Tuesday, July 3, 2012

Revisiting ladder, climber, view

Continuing from the last post, the following is from ongoing discussion in the IPS "ladder, climber, view" thread:

What I didn't quote from Wilber on Graves/Beck is what directly followed the previous quote:

"Subpersonalities can exist at different levels or memes, however, so that one can indeed have a purple subpersonality, a blue subpersonality, and so on. These often are context-triggered, so that one have quite different types of moral responses, affects, needs, etc. in different situations.)”

He explains how one can express different levels dependent on context, something I discussed above. But generally, despite the variations, the 'center of gravity' is relatively consistent with responses coming from 25% below it and 25% above it, meaning we're about in the center half the time.* Although he offers no empirical evidence for this I did so to a limited degree above with some of Lakoff's and Fischer's research. But they don't frame it as sub-personalities.

* From footnote 19 of this source:

“To say that the self 'identifies' with a level is not to picture this in an all-or-none fashion. Even with the proximate self-sense (e.g., as investigated by Loevinger), research indicates that individuals tend to give around 50% of their responses from one level and 25% responses from the level above and below it. As suggested in the main text, the self is more a center of gravity than a monolithic entity. This also appears to include the existence of numerous subpersonalities (Rowan, 1990; Wilber 2000b).”

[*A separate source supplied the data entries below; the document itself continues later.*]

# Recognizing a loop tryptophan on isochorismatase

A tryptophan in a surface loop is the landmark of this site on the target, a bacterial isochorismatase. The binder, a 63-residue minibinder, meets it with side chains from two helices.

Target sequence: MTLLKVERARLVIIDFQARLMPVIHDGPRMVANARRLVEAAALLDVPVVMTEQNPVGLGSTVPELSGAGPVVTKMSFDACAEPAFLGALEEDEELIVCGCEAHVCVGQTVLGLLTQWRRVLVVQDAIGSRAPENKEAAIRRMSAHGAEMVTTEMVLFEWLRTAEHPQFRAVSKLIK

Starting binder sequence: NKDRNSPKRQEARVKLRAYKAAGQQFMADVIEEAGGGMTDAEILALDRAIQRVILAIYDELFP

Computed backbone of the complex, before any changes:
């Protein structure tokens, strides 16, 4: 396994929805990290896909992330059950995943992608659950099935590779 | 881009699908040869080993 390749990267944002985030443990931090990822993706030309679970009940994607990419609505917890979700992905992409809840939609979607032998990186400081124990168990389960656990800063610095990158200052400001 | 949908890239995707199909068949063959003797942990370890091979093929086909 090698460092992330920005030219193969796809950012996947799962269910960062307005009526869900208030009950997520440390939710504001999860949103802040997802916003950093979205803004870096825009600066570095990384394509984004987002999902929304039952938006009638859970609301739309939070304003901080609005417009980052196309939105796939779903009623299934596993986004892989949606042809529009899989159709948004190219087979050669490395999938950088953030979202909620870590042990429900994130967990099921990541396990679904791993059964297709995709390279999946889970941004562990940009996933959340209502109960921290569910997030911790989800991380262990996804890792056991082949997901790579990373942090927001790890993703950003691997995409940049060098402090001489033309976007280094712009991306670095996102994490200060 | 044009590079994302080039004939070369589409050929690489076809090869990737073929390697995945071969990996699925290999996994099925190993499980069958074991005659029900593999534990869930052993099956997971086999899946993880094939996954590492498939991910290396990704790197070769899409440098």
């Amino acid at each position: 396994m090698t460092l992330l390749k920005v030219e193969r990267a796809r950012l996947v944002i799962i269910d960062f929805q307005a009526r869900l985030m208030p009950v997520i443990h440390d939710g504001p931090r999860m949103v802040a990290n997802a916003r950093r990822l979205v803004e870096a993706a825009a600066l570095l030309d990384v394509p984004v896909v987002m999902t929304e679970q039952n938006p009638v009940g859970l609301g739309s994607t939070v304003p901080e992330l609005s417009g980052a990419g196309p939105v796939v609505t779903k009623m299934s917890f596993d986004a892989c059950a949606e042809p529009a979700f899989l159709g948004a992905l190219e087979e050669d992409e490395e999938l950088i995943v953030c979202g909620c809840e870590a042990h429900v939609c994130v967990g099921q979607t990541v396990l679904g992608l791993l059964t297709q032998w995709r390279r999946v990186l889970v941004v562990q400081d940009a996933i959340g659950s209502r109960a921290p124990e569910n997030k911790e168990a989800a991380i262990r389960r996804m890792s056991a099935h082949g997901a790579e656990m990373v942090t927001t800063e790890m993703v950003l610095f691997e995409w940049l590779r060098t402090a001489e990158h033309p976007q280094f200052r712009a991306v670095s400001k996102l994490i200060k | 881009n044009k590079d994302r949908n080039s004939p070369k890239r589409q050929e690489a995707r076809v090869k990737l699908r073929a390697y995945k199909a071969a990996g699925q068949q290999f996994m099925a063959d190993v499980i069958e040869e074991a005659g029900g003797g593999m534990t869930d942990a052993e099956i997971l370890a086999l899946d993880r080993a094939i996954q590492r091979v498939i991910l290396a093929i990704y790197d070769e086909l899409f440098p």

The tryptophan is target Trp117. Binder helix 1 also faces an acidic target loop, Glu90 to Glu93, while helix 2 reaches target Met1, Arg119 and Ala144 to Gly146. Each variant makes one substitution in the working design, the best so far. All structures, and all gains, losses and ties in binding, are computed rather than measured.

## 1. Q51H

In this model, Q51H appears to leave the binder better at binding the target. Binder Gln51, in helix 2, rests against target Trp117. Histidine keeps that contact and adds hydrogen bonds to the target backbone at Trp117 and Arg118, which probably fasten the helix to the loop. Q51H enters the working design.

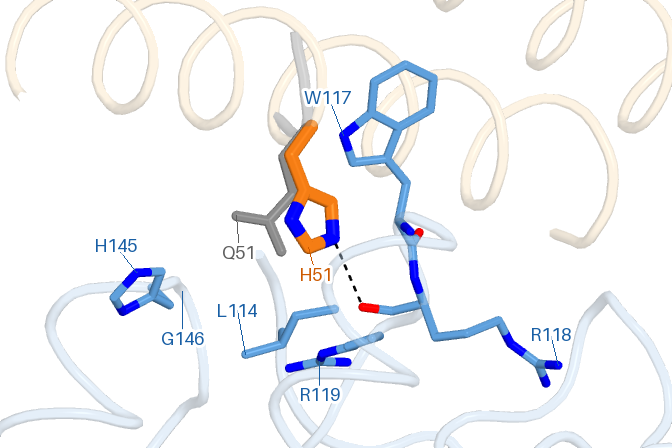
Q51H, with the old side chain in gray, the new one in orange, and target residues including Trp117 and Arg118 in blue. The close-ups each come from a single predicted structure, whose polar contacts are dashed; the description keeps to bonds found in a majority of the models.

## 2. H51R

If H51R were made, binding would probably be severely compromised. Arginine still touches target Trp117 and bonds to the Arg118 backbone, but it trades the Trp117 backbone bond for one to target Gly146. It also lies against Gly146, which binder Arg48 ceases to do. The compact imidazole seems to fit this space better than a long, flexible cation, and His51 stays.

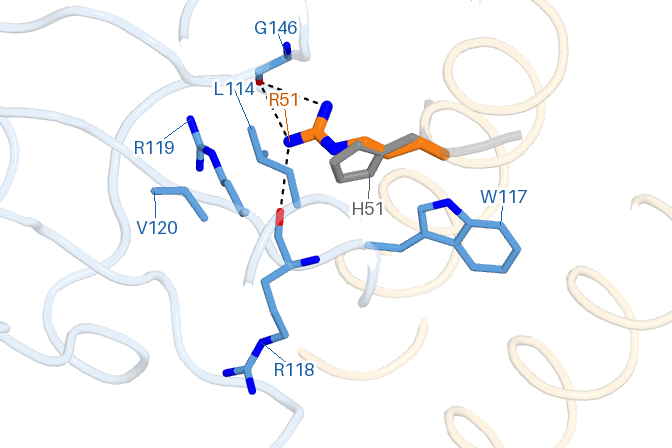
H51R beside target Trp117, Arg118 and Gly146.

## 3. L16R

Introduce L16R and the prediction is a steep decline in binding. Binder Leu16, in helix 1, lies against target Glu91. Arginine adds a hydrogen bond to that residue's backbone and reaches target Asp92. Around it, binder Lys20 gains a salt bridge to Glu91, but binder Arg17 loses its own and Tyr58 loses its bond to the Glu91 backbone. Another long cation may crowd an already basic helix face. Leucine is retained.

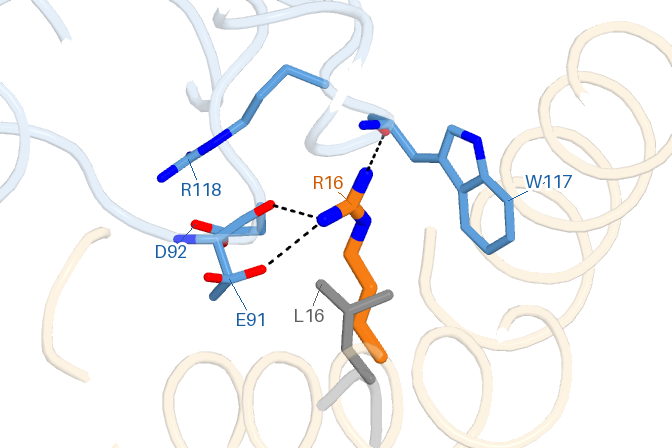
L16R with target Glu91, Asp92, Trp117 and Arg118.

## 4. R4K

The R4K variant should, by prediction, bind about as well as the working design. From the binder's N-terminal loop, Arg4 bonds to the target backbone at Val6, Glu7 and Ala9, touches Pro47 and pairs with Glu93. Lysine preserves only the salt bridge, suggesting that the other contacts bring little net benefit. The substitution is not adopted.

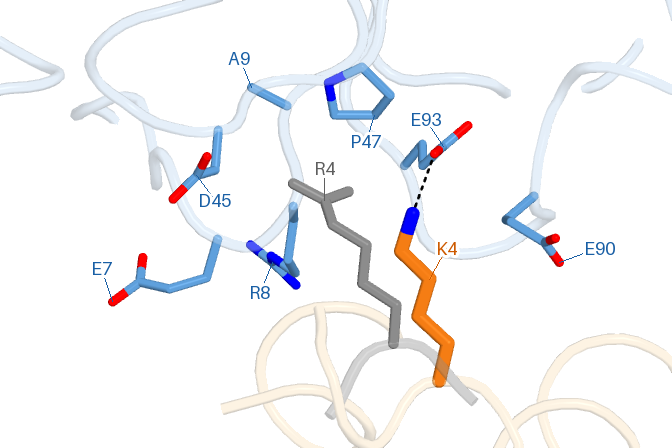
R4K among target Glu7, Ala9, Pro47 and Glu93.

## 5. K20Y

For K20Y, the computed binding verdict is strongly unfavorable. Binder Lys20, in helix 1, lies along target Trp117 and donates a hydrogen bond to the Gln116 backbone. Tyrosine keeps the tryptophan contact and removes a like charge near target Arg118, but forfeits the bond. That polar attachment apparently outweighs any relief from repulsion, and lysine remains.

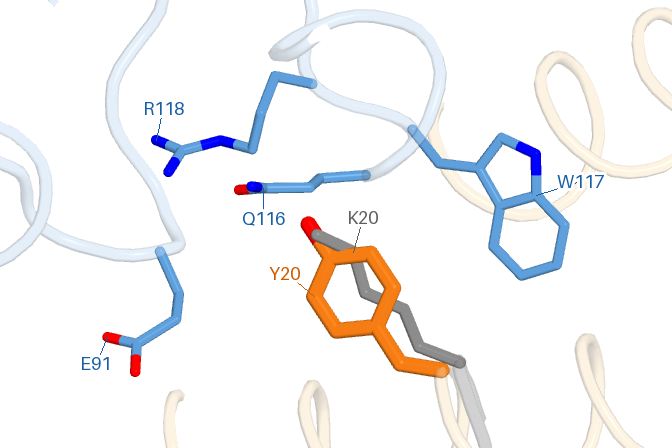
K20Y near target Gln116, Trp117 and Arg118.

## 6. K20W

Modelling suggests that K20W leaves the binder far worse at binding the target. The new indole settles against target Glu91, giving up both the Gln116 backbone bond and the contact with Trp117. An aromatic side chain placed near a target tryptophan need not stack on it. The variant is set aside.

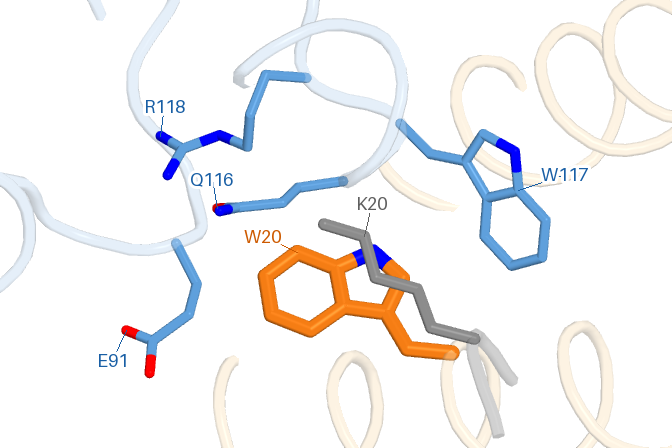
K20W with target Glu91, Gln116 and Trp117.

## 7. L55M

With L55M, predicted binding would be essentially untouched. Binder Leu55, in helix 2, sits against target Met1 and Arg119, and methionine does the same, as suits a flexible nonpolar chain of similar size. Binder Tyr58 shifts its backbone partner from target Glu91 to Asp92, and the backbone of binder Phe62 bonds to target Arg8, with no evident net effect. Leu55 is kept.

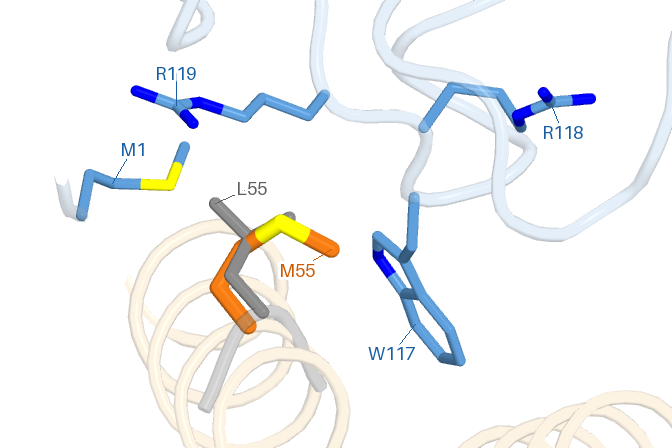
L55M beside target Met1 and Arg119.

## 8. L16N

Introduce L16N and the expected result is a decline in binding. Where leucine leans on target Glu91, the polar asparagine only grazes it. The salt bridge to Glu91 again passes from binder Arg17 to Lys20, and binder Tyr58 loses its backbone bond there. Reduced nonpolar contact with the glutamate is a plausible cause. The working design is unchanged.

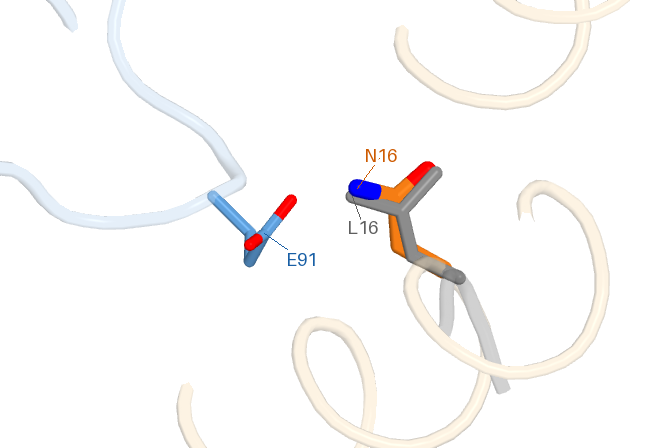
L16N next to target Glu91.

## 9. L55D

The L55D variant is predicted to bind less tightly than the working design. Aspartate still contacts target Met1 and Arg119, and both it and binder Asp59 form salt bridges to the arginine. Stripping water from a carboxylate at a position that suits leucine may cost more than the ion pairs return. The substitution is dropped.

Also see this Integral Options post, where William quotes at length from Integral Psychology on sub-personalities. (The average person has at least 12!) Also see Wm's post on differentiating a 'core self' from one's sub-personalities. One of the methods mentioned for so doing was psychosynthesis. Here's an article on the latter as it relates to sub-personalities and Wilber's work. Note per this that the core self is as follows:

"One of the central assumptions in psychosynthesis is the notion that we are not the body, the emotions the mind or any of the manifold roles we are playing in life. Our true identity is the self – the point of pure self-consciousness and will. We call this self the conscious 'I' when dealing with the ordinary consciousness and the Transpersonal Self when we address higher and universal consciousness. This point of self-consciousness and will acts more or less consciously through the psychological functions and the subpersonalities and in doing so, it is participating in the evolutionary quest for self-realisation in cooperation with all the other beings on the planet."

Metaphysical?

Also see John Rowan's website. He is Wilber's source quoted above on sub-personalities. In this section on mystical experiences (at the end) he explores the differences between a causal and nondual state.

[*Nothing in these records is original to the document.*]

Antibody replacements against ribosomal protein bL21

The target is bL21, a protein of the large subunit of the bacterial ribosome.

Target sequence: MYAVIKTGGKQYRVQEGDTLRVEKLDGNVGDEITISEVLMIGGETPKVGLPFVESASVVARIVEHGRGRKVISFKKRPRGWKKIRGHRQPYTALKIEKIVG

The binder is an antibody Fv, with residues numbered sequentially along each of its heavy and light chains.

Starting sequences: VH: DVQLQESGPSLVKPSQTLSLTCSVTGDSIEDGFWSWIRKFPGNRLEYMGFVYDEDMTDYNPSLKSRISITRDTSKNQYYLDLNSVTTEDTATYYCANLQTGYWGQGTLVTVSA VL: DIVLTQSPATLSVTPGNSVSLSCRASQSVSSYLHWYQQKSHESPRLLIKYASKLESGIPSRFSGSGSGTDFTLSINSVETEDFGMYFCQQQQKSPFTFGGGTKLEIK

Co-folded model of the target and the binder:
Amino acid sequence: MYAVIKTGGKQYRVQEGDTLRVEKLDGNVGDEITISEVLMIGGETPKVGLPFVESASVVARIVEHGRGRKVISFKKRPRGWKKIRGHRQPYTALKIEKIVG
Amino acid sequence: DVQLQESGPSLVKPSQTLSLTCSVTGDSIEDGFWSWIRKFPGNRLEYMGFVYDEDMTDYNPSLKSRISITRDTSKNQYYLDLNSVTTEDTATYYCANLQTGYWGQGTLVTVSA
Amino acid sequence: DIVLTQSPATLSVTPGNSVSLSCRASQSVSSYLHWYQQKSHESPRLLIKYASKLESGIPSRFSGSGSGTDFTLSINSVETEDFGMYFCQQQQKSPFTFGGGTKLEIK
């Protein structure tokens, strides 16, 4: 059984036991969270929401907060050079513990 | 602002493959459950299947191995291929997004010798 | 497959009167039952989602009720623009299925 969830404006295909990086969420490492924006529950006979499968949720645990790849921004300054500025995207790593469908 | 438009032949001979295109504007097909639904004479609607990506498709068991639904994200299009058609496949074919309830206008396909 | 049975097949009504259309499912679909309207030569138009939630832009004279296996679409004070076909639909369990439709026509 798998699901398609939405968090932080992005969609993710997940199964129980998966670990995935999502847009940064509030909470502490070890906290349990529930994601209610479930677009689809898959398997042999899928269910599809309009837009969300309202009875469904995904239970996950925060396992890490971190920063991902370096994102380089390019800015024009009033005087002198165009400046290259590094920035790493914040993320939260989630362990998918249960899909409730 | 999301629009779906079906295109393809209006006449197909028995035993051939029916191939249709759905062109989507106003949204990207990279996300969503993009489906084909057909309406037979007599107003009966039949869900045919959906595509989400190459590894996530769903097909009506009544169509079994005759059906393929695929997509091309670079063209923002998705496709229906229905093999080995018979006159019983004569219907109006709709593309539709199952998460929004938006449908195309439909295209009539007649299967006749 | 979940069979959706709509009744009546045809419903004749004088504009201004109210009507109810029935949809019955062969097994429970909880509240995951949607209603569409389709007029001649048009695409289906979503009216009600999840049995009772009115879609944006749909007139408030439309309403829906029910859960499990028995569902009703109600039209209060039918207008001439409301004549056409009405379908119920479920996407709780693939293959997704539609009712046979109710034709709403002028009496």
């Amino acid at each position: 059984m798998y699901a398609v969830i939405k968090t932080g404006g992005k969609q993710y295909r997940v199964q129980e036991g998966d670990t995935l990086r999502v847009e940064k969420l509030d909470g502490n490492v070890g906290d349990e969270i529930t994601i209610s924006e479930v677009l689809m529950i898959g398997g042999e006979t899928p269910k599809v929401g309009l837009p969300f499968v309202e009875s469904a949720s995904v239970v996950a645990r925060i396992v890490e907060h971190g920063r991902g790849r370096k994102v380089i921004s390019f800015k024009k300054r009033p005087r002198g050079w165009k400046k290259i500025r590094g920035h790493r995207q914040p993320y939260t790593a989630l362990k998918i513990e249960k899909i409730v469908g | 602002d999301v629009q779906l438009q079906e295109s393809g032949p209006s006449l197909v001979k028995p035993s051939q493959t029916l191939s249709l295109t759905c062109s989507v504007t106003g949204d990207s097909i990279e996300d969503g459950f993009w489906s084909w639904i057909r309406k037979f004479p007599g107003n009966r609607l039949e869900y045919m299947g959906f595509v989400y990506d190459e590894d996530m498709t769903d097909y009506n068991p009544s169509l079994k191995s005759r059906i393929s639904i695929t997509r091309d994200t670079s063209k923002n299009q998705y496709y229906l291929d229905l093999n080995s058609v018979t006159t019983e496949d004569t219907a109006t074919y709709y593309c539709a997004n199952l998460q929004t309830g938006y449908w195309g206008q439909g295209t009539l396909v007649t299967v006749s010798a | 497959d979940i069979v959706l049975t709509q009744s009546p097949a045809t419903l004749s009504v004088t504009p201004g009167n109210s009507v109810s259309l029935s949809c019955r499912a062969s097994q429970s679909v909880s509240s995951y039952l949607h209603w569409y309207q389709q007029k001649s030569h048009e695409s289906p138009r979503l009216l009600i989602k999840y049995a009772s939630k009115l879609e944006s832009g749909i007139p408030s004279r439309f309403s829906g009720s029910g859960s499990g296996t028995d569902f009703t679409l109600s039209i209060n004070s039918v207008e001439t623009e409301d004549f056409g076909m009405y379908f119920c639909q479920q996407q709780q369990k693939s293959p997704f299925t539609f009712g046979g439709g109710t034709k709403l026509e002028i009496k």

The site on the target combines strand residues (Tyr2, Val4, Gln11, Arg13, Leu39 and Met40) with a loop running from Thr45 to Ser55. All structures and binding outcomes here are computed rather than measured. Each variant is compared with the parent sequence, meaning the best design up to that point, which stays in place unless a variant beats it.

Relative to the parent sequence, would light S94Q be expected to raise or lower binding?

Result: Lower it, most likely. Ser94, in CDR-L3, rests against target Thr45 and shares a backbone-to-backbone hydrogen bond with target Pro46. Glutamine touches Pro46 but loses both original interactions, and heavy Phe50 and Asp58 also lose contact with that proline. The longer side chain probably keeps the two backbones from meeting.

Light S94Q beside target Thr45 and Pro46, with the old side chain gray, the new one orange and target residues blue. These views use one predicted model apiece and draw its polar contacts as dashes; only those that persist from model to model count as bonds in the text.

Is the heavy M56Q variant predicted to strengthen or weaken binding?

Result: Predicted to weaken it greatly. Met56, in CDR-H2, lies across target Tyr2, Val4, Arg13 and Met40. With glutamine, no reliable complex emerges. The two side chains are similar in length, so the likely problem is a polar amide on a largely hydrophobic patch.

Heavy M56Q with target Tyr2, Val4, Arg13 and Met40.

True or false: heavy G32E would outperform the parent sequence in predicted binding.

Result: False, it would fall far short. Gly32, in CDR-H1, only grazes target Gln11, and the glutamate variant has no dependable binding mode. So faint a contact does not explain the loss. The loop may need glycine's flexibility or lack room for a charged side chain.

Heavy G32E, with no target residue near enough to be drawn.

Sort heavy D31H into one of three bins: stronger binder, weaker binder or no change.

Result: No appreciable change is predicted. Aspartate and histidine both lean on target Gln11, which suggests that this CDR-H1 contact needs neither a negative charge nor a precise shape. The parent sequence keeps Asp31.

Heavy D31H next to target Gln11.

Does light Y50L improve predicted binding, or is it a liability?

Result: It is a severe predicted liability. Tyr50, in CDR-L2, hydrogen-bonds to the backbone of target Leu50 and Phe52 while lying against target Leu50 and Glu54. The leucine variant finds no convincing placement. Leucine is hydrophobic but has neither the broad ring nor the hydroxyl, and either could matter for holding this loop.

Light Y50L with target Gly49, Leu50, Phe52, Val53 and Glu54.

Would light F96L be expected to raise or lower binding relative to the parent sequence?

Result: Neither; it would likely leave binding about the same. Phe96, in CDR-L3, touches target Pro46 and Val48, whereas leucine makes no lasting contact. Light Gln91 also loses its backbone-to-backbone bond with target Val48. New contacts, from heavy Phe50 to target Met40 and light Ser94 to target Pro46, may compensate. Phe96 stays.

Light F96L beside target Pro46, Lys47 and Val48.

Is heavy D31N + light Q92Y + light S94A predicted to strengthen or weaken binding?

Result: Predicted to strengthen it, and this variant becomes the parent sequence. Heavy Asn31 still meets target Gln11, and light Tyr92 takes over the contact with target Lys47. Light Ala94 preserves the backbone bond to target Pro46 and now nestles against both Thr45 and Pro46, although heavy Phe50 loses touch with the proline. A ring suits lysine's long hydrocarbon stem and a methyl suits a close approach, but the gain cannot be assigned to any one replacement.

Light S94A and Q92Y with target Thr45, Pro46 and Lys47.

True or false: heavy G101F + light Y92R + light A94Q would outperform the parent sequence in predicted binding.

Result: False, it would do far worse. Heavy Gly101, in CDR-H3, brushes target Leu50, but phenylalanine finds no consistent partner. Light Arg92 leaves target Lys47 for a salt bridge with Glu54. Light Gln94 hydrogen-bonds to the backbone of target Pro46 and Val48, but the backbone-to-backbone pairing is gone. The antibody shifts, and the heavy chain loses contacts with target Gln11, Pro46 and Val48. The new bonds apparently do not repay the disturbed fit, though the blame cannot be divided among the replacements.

Also see Chapter 6 of Integral Spirituality on the shadow. Wilber also posits that the true self or I-I can integrate disowned sub-personalities via the 3-2-1 process. For example:

"You have dis-identified with everything and become one with everything, transcending and including the entire Kosmos" (158).

And when one transcends and includes all states and stages (and shadows) up to the present time in history:

"All states and stages are object of your subject, all I’s have become me and mine of the great I-I, the open Emptiness in which Spirit speaks, the nondual suchness of the Godhead of this and every moment, the Supreme Self that owns the Kosmos arising as One Taste" (170).

I guess at this point an integrated state-stage-shadow is no longer a transitional structure? Or maybe the stage aspect, given that evolution goes on, remains transitional, even at the highest level so far, indigo (or translucent)?

The above continues to raise questions. Questions asked before in various threads and repeated here. So apparently certain vertical structures (morals, worldviews) continue to transcend and replace previous stages altogether. Which means even the highest stage so far (indigo or translucent), which posits metaphysical universals (at least in kennilingus), must be replaced. However it doesn't appear the horizontal states continue to transcend and include, since the nondual is the ultimate state at the end of the line (surpassing the causal, by the way). Or is there further room for development beyond the nondual state? And per above it seems there is an ultimate stage that matches the ultimate nondual state, ultimately free from shadow altogether (if not subpersonalities), the end of the line so to speak in all areas.

See for example the section on the WC lattice in IS. He notes that “there are also 3 or 4 higher structures beyond the centaur, and they have similar-sounding characteristics as these 3 or 4 higher states, which made it almost impossible to spot the differences” (p. 112 in the linked source). Wilber discusses these higher structure-stages at p. 122 using Fowler:

“There are somewhere around 3 or 4 stages of faith beyond his stage 6 (which is roughly a turquoise-level faith), so we would expect to find that, being laid down now only thinly as Kosmic habits but still discernible (although less so the higher up you go in altitude on a mountain that is being co-created by its climbers), some version of indigofaith (at the same altitude as the trans-planetary mind, then violet faith (meta-mind), then ultraviolet faith (overmind)…, as faith itself becomes Fuller and Fuller and Fuller…, grounded in a Freedom and an Emptiness that never changes, that is timeless and eternal, the great Ground and Openness of the entire evolving display, that nonetheless is Witness to its own display evolving” (my emphasis).